Une chose cependant étonnait le jeune Selemani, dans le village, il n’y avait aucune trace masculine, il n’y avait donc que des femmes dotées d’une beauté extraordinaire. Selemani pensa que les hommes s’occupaient de la chasse car le village était situé derrière la forêt des chauves-souris, une forêt dont l’histoire étonnait car on racontait que les chauves-souris pouvaient, grâce aux forces obscures des ancêtres malveillants, prendre la forme humaine et tromper ainsi les membres des familles et semer ainsi la division et même la mort. Malheureusement, le jeune homme ne croyait plus à ce qu’il considérait comme mythe raconté pour endormir les enfants autour du feu.

Son deuxième jour, alors qu’il se baladait dans son nouveau « coin de bonheur», un lieu où il était exempté des critiques répétitives, des conseils interminables de son père, un lieu où la moindre de ses demandes était satisfaite avant même qu’il ne l’ait formulée ; tout à coup, épris de fatigue il trouva une rivière aux eaux si calmes qu’une présence des crocodiles dans ses profondeurs pouvait étonner, il décida de s’y abreuver.

C’est là qu’il entendit un chant qui ne pouvait que venir d’un ange. Il se dit, tête baissée : « je dois sûrement être en train de rêver », à quelques mètres de lui, un corps fait de miel, puisait de l’eau dans une calebasse.

Il  venait de faire la rencontre de la plus belle femme qu’il n’avait vu jusque-là. Il s’empressa de lui demander son nom, la jeune fille aux yeux à la couleur d’émeraudes répondit : « Vanina, je réponds au nom de Vanina ».

Le jeune homme se présenta à son tour et pria la jeune demoiselle de porter la calebasse à sa place, elle accepta.

Ils partirent donc vers la demeure de la jeune demoiselle et cette dernière invita Selemani à entrer dans sa maison où elle vivait seule car, disait-elle, sa mère vivait à l’autre rive pour prendre soin de ses champs.

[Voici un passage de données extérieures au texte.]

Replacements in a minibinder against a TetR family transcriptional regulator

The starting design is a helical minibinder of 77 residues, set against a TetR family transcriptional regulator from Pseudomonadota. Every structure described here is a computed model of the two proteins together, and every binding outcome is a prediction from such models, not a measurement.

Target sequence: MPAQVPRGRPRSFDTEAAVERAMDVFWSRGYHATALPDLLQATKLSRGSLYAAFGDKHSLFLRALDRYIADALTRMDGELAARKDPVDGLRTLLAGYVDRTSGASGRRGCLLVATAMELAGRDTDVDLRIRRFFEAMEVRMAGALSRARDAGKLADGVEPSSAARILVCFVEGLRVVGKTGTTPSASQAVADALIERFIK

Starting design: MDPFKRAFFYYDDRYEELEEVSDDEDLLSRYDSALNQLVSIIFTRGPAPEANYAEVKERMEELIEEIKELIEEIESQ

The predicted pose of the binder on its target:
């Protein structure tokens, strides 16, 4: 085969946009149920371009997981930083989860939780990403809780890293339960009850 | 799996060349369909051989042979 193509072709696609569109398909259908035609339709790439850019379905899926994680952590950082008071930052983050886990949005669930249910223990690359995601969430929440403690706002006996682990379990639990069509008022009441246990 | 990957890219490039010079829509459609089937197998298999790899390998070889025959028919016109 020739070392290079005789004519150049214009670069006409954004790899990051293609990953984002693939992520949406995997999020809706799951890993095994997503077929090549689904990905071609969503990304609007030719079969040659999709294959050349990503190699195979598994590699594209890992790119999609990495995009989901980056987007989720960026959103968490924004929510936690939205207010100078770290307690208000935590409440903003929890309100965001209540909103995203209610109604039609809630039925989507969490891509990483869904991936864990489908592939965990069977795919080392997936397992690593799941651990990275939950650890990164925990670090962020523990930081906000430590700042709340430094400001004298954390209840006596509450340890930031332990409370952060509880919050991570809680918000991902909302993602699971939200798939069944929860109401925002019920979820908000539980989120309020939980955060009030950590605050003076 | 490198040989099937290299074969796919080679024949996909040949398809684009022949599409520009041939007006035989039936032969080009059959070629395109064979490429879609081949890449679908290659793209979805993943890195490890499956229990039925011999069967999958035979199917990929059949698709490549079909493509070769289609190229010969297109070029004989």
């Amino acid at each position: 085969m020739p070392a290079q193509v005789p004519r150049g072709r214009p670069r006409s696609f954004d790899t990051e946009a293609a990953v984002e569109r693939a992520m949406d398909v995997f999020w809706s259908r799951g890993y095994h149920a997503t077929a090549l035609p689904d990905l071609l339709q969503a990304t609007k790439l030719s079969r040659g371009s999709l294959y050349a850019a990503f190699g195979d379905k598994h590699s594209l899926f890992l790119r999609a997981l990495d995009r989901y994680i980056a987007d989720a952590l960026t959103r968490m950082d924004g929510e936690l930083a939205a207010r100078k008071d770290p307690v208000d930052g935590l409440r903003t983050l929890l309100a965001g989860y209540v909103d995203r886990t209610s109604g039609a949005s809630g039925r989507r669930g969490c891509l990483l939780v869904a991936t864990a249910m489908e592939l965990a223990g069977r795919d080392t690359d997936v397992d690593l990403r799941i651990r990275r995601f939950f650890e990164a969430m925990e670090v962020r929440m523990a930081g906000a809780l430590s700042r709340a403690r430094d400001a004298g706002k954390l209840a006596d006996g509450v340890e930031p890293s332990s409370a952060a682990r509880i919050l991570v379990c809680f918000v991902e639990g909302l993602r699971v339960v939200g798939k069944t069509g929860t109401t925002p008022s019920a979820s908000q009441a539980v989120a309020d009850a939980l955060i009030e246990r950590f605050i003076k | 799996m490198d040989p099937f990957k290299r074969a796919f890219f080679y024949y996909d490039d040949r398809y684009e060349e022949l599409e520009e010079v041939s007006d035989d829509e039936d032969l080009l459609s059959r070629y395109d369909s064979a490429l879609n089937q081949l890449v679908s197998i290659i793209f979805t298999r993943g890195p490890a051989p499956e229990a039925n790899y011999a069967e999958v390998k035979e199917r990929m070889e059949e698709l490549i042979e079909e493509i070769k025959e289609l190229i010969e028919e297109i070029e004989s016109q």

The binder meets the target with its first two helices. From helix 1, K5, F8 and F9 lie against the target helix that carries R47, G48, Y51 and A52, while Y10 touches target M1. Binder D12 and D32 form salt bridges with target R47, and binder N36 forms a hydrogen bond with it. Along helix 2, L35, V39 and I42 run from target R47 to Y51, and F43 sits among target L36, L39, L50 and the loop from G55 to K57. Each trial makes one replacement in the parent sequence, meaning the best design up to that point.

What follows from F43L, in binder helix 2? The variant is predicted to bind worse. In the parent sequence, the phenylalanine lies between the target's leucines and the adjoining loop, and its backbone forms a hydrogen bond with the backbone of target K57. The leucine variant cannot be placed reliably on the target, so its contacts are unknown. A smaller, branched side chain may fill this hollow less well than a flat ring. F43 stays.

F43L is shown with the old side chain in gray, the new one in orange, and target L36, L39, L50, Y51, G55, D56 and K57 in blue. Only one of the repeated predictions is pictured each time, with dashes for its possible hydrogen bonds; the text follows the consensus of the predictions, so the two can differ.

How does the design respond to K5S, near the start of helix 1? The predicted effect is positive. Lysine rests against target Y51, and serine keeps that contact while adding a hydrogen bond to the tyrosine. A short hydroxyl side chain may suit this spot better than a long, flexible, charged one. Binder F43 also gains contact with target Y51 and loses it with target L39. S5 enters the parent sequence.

Ce dernier s’empressa d’entrer, et fit inviter à partager le repas avec sa nouvelle amie, ils prirent le temps de se côtoyer et de s’aimer ; et un jour, le jeune homme souhaita présenter sa nouvelle compagne à sa famille, telle était sa mission, mais la jeune fille se disait n’est pas être prête pour cette traditionnelle rencontre, qu’aucun homme, peu importe ses nouvelles mœurs, ne pouvait ignorer, ni ne pouvait appliquer.

Le jeune homme accepta ce que lui demandait sa bien-aimée ; cependant, deux semaines plus tard, le jeune Selemani, fier de ce qu’il venait d’accomplir, se disait « mon père sera plus que fier de moi, car j’ai trouvé de l’or ».

Il insista auprès de sa bien-aimée et la jeune demoiselle ne pouvait qu’accepter contre son gré. Ils décidèrent donc de partir vers le village du jeune Selemani en prenant le chemin le plus court qui impliquait la forêt des chauves-souris.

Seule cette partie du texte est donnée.